Turn Left is this season's "Doctor-Lite" episode (filmed alongside the previous "Companion-Lite" episode for convenience, presumably), in which Donna relives an alternative life, a life that would have played out if she'd taken a different path and never met the Doctor, depicted in this case by a literal cross-roads situation. Turn left or turn right? How big a difference can one tiny decision really make?

[Picture: Left or right? The right leads to a fascist dystopia. Subtle.]

[Picture: The Doctor's death happens too quickly for him to regenerate.]

As it happens, quite a big difference. Without Donna to save the Doctor's life during the encounter with the Racnoss, he is no longer alive to protect Earth from all the other invading aliens. The episode is like a big recap of events, just with a different perspective on things. Without the Doctor, we learn that Martha, Sarah Jane Smith and her group of kids are killed protecting the hospital from the Judoon attack, the Torchwood Cardiff team is killed stopping the Sontarans from choking the Earth, and all of London is obliterated when the Titanic crashes into it.

[Picture: Donna and her family witness the destruction of London from afar.]

We see all of this from Donna's perspective, as her and her family are swept up in events and end up as refugees as Britain descends into fascism. There are some touching moments as they spend time with their temporary housemates, and sadness as said housemates are carted off to a "labour camp" with other immigrants, their resilient spirits finally crushed. It shows how messed up the world has become that we could descend to such a level, but it's scarily believable, and it drives home just how important the Doctor is to the world, and by extension, how important Donna is to saving the entire universe.

[Picture: Mr. Colasanto and his family are whisked off in a truck.]

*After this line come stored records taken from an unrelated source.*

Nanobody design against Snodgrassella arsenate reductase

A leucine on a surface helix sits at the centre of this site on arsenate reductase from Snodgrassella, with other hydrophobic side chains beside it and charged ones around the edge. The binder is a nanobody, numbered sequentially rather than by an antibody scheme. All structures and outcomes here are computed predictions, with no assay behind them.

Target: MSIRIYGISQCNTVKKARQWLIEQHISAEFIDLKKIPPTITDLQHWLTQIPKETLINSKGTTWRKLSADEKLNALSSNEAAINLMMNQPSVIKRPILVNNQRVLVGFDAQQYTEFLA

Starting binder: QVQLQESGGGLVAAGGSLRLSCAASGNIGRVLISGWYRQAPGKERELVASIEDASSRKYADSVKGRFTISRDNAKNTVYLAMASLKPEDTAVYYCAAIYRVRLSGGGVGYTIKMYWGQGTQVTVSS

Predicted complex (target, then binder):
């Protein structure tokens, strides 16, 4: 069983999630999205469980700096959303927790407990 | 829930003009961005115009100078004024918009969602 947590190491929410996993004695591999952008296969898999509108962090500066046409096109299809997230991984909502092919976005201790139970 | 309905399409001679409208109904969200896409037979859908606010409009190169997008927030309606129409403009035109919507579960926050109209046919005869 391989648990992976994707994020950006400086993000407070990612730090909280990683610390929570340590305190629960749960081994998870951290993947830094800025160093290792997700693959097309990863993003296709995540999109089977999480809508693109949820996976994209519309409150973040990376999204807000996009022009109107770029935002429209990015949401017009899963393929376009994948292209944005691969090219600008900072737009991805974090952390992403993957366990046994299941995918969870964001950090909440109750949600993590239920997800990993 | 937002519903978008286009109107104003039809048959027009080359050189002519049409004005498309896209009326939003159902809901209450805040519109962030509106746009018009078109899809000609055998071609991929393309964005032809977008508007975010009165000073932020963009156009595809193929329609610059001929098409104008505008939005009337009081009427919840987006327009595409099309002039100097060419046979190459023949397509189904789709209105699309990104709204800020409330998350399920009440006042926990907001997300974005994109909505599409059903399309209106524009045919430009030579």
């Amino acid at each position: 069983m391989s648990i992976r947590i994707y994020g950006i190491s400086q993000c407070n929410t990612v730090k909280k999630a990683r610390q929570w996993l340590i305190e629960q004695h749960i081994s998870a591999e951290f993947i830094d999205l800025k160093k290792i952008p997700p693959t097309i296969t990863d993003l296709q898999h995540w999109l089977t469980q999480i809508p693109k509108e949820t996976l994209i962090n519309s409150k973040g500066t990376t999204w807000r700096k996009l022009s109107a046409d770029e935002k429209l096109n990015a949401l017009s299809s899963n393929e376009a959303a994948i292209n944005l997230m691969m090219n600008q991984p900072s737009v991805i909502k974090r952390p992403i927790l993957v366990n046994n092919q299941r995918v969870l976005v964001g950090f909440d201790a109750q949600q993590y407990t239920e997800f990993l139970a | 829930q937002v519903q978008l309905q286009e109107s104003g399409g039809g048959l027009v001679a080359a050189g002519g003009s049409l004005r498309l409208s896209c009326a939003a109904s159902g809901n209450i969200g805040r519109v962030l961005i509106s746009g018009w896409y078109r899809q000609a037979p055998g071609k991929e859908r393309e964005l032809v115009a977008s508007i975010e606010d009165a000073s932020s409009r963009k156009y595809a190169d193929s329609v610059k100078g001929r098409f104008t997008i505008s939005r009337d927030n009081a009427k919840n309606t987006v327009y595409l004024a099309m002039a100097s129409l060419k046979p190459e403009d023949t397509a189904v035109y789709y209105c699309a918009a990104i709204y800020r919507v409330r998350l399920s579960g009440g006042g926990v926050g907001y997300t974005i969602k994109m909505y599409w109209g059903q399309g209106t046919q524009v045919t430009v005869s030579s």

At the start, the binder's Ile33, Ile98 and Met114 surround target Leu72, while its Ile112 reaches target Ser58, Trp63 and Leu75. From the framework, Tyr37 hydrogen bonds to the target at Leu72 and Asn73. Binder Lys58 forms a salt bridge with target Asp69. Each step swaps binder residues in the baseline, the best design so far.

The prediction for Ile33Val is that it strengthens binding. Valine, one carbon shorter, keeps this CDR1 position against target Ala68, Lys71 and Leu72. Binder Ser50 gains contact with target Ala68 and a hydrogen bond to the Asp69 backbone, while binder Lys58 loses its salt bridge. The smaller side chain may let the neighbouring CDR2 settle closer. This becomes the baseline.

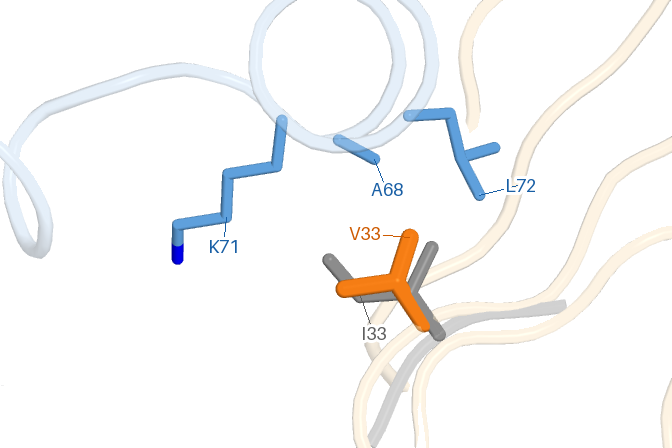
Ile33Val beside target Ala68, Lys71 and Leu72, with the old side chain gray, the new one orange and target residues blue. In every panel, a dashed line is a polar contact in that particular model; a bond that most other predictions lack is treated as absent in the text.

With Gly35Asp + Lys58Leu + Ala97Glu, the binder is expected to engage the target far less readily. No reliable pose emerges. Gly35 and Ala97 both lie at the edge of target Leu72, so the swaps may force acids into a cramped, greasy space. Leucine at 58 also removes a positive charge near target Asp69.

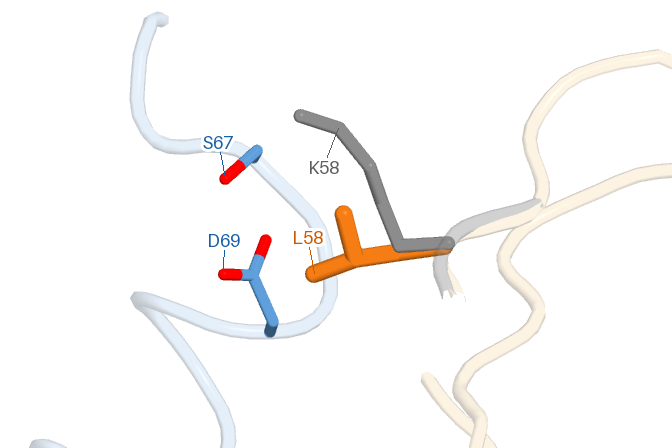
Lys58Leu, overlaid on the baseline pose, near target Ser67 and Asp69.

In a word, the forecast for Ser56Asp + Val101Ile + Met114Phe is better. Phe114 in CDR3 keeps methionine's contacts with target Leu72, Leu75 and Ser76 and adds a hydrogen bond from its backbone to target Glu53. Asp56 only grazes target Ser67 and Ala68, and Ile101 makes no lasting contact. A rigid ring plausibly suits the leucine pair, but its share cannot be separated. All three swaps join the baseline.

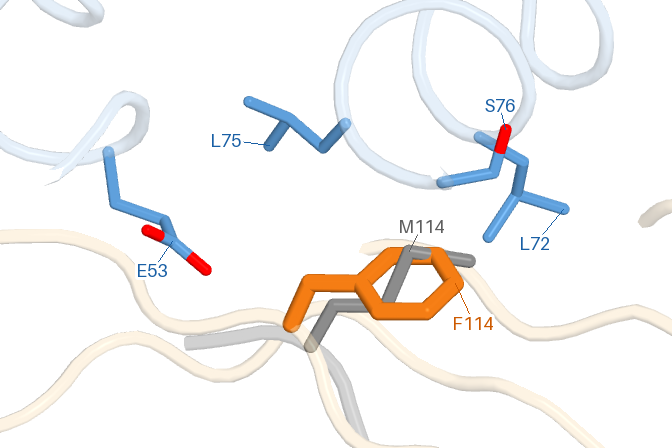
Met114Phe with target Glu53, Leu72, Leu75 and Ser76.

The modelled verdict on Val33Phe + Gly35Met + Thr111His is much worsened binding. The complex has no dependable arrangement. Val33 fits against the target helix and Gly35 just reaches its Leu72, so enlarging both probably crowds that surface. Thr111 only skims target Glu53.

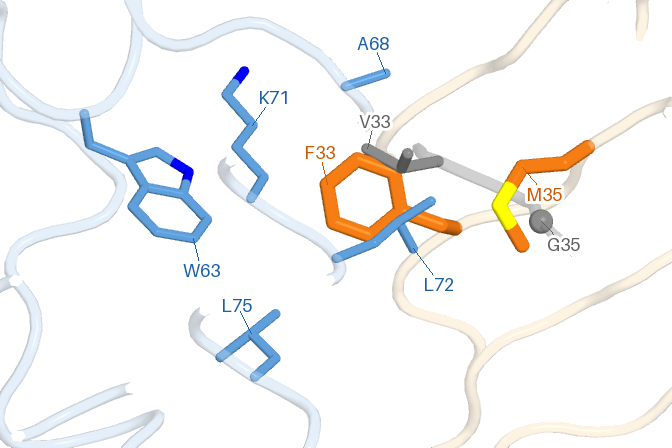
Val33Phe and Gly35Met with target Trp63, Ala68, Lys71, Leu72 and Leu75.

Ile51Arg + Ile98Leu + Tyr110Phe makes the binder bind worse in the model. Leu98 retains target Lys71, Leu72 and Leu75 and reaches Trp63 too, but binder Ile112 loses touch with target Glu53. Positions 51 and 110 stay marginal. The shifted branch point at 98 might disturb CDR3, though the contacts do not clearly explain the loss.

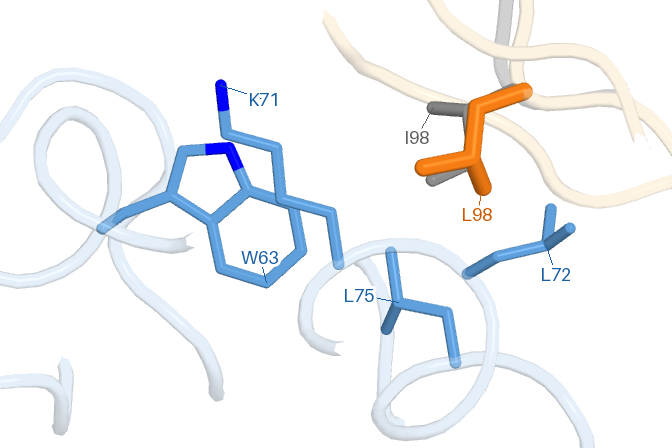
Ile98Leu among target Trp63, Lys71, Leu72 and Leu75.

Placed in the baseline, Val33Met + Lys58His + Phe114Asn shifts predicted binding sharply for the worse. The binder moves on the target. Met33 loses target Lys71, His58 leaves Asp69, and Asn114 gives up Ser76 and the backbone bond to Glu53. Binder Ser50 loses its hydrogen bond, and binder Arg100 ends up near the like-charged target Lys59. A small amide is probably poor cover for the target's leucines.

The reappearance of Rose is disappointing because it takes the focus away from Donna's character, and this is supposed to be Donna's story, not Rose's. Moreover, Rose has had her chance, she's reached the end of her character's arc, and that should be it. The wall between dimensions should be locked shut, rather than have Rose repeatedly cross over like it's no bother at all. I don't entirely understand how she's able to exist in Donna's altered timeline, or how she knows what's going to happen to her in the future. I know more will be explained in the final two parts, and there needed to be some external influence to guide Donna's actions, which is fair enough, but I feel it dilutes this episode with unnecessary mystery. And why "bad wolf" again? It was a meaningless phrase then and it's a meaningless phrase now.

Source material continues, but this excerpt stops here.